[Source records]
'''
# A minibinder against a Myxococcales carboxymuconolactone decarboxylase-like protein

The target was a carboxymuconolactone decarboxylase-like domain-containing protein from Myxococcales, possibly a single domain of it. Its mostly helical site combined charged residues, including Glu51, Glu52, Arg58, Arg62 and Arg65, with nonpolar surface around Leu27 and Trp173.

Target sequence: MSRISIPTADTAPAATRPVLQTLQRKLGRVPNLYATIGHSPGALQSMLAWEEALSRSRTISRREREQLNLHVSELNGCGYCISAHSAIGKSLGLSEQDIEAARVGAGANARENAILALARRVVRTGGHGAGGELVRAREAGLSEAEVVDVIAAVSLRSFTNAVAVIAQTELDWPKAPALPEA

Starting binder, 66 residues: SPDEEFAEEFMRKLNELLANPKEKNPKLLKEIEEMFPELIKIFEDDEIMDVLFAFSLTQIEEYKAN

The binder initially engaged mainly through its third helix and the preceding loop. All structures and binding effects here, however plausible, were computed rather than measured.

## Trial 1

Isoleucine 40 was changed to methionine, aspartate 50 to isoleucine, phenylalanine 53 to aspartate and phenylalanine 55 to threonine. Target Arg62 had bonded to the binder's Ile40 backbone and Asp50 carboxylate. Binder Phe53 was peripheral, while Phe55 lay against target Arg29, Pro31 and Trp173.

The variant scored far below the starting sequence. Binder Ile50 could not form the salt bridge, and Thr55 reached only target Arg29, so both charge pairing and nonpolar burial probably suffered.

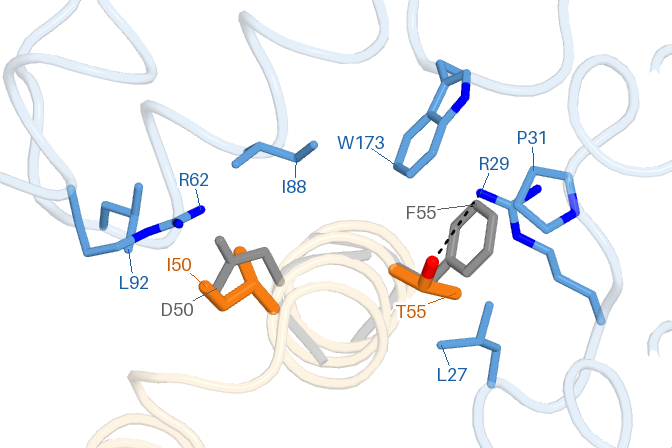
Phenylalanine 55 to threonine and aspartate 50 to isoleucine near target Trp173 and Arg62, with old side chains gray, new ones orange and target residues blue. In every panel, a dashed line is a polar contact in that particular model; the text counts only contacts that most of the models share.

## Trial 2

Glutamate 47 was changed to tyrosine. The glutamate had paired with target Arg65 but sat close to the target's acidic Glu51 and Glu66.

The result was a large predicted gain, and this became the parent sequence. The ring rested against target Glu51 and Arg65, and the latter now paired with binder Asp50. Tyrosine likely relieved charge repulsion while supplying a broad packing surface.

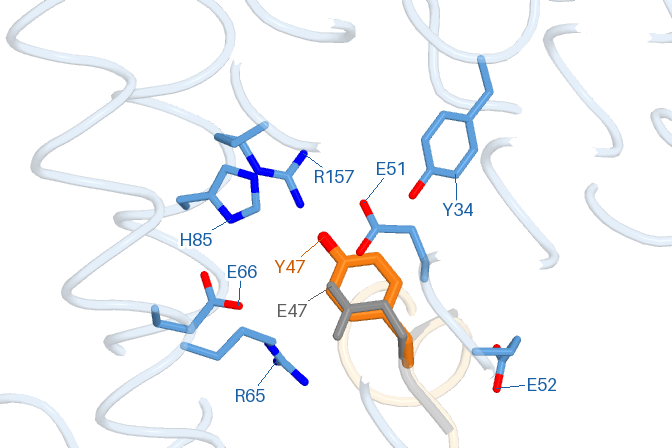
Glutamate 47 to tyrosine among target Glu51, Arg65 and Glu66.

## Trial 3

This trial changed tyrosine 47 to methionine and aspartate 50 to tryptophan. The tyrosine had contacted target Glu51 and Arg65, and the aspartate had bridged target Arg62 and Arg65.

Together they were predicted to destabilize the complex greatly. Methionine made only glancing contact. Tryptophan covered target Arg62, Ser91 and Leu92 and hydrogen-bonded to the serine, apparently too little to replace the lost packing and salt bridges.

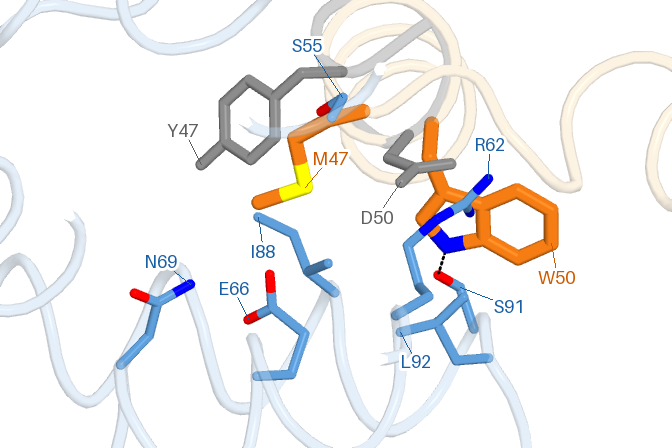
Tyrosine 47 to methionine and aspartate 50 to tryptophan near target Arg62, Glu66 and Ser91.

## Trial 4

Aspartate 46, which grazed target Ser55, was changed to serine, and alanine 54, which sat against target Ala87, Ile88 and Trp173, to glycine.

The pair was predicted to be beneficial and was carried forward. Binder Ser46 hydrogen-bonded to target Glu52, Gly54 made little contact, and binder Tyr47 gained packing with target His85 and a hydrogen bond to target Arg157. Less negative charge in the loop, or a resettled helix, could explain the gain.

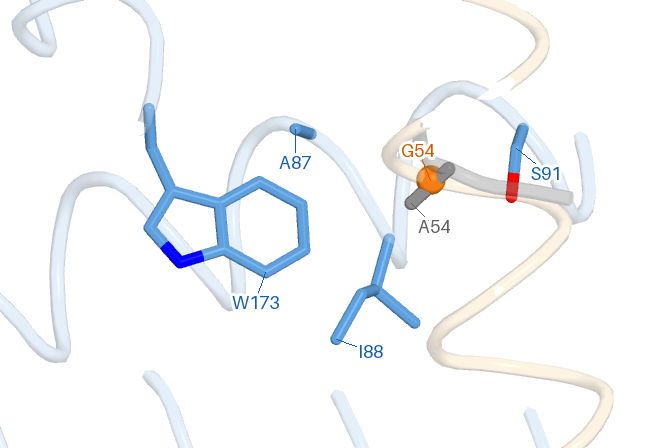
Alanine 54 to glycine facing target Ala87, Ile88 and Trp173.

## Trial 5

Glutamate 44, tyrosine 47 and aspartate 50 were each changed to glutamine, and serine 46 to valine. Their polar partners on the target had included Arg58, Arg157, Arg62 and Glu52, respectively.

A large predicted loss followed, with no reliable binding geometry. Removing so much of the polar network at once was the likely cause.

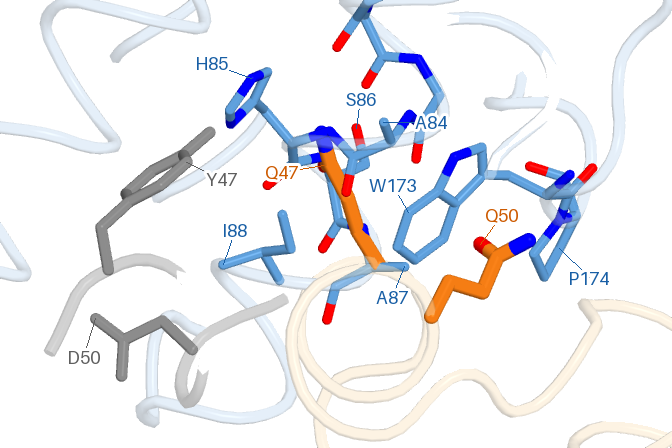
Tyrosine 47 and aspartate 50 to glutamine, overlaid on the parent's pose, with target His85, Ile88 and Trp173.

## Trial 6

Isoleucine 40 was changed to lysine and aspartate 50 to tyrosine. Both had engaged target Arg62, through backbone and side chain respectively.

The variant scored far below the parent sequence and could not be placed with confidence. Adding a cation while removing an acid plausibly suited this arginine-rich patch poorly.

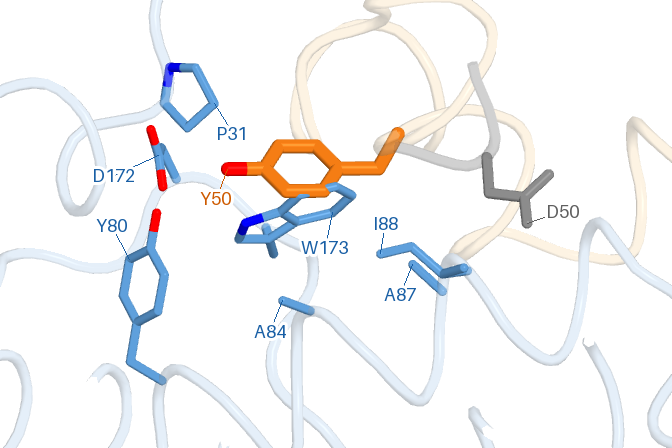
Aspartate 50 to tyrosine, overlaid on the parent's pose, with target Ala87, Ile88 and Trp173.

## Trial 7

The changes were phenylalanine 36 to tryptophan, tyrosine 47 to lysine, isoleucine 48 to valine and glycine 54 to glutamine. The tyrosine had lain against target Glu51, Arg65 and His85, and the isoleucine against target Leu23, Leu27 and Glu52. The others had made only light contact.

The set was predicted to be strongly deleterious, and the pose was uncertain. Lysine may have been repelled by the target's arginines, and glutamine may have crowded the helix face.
'''
Every entry above should be printed again exactly, except for the pictures.

# A minibinder against a Myxococcales carboxymuconolactone decarboxylase-like protein

The target was a carboxymuconolactone decarboxylase-like domain-containing protein from Myxococcales, possibly a single domain of it. Its mostly helical site combined charged residues, including Glu51, Glu52, Arg58, Arg62 and Arg65, with nonpolar surface around Leu27 and Trp173.

Target sequence: MSRISIPTADTAPAATRPVLQTLQRKLGRVPNLYATIGHSPGALQSMLAWEEALSRSRTISRREREQLNLHVSELNGCGYCISAHSAIGKSLGLSEQDIEAARVGAGANARENAILALARRVVRTGGHGAGGELVRAREAGLSEAEVVDVIAAVSLRSFTNAVAVIAQTELDWPKAPALPEA

Starting binder, 66 residues: SPDEEFAEEFMRKLNELLANPKEKNPKLLKEIEEMFPELIKIFEDDEIMDVLFAFSLTQIEEYKAN

The binder initially engaged mainly through its third helix and the preceding loop. All structures and binding effects here, however plausible, were computed rather than measured.

## Trial 1

Isoleucine 40 was changed to methionine, aspartate 50 to isoleucine, phenylalanine 53 to aspartate and phenylalanine 55 to threonine. Target Arg62 had bonded to the binder's Ile40 backbone and Asp50 carboxylate. Binder Phe53 was peripheral, while Phe55 lay against target Arg29, Pro31 and Trp173.

The variant scored far below the starting sequence. Binder Ile50 could not form the salt bridge, and Thr55 reached only target Arg29, so both charge pairing and nonpolar burial probably suffered.

Phenylalanine 55 to threonine and aspartate 50 to isoleucine near target Trp173 and Arg62, with old side chains gray, new ones orange and target residues blue. In every panel, a dashed line is a polar contact in that particular model; the text counts only contacts that most of the models share.

## Trial 2

Glutamate 47 was changed to tyrosine. The glutamate had paired with target Arg65 but sat close to the target's acidic Glu51 and Glu66.

The result was a large predicted gain, and this became the parent sequence. The ring rested against target Glu51 and Arg65, and the latter now paired with binder Asp50. Tyrosine likely relieved charge repulsion while supplying a broad packing surface.

Glutamate 47 to tyrosine among target Glu51, Arg65 and Glu66.

## Trial 3

This trial changed tyrosine 47 to methionine and aspartate 50 to tryptophan. The tyrosine had contacted target Glu51 and Arg65, and the aspartate had bridged target Arg62 and Arg65.

Together they were predicted to destabilize the complex greatly. Methionine made only glancing contact. Tryptophan covered target Arg62, Ser91 and Leu92 and hydrogen-bonded to the serine, apparently too little to replace the lost packing and salt bridges.

Tyrosine 47 to methionine and aspartate 50 to tryptophan near target Arg62, Glu66 and Ser91.

## Trial 4

Aspartate 46, which grazed target Ser55, was changed to serine, and alanine 54, which sat against target Ala87, Ile88 and Trp173, to glycine.

The pair was predicted to be beneficial and was carried forward. Binder Ser46 hydrogen-bonded to target Glu52, Gly54 made little contact, and binder Tyr47 gained packing with target His85 and a hydrogen bond to target Arg157. Less negative charge in the loop, or a resettled helix, could explain the gain.

Alanine 54 to glycine facing target Ala87, Ile88 and Trp173.

## Trial 5

Glutamate 44, tyrosine 47 and aspartate 50 were each changed to glutamine, and serine 46 to valine. Their polar partners on the target had included Arg58, Arg157, Arg62 and Glu52, respectively.

A large predicted loss followed, with no reliable binding geometry. Removing so much of the polar network at once was the likely cause.

Tyrosine 47 and aspartate 50 to glutamine, overlaid on the parent's pose, with target His85, Ile88 and Trp173.

## Trial 6

Isoleucine 40 was changed to lysine and aspartate 50 to tyrosine. Both had engaged target Arg62, through backbone and side chain respectively.

The variant scored far below the parent sequence and could not be placed with confidence. Adding a cation while removing an acid plausibly suited this arginine-rich patch poorly.

Aspartate 50 to tyrosine, overlaid on the parent's pose, with target Ala87, Ile88 and Trp173.

## Trial 7

The changes were phenylalanine 36 to tryptophan, tyrosine 47 to lysine, isoleucine 48 to valine and glycine 54 to glutamine. The tyrosine had lain against target Glu51, Arg65 and His85, and the isoleucine against target Leu23, Leu27 and Glu52. The others had made only light contact.

The set was predicted to be strongly deleterious, and the pose was uncertain. Lysine may have been repelled by the target's arginines, and glutamine may have crowded the helix face.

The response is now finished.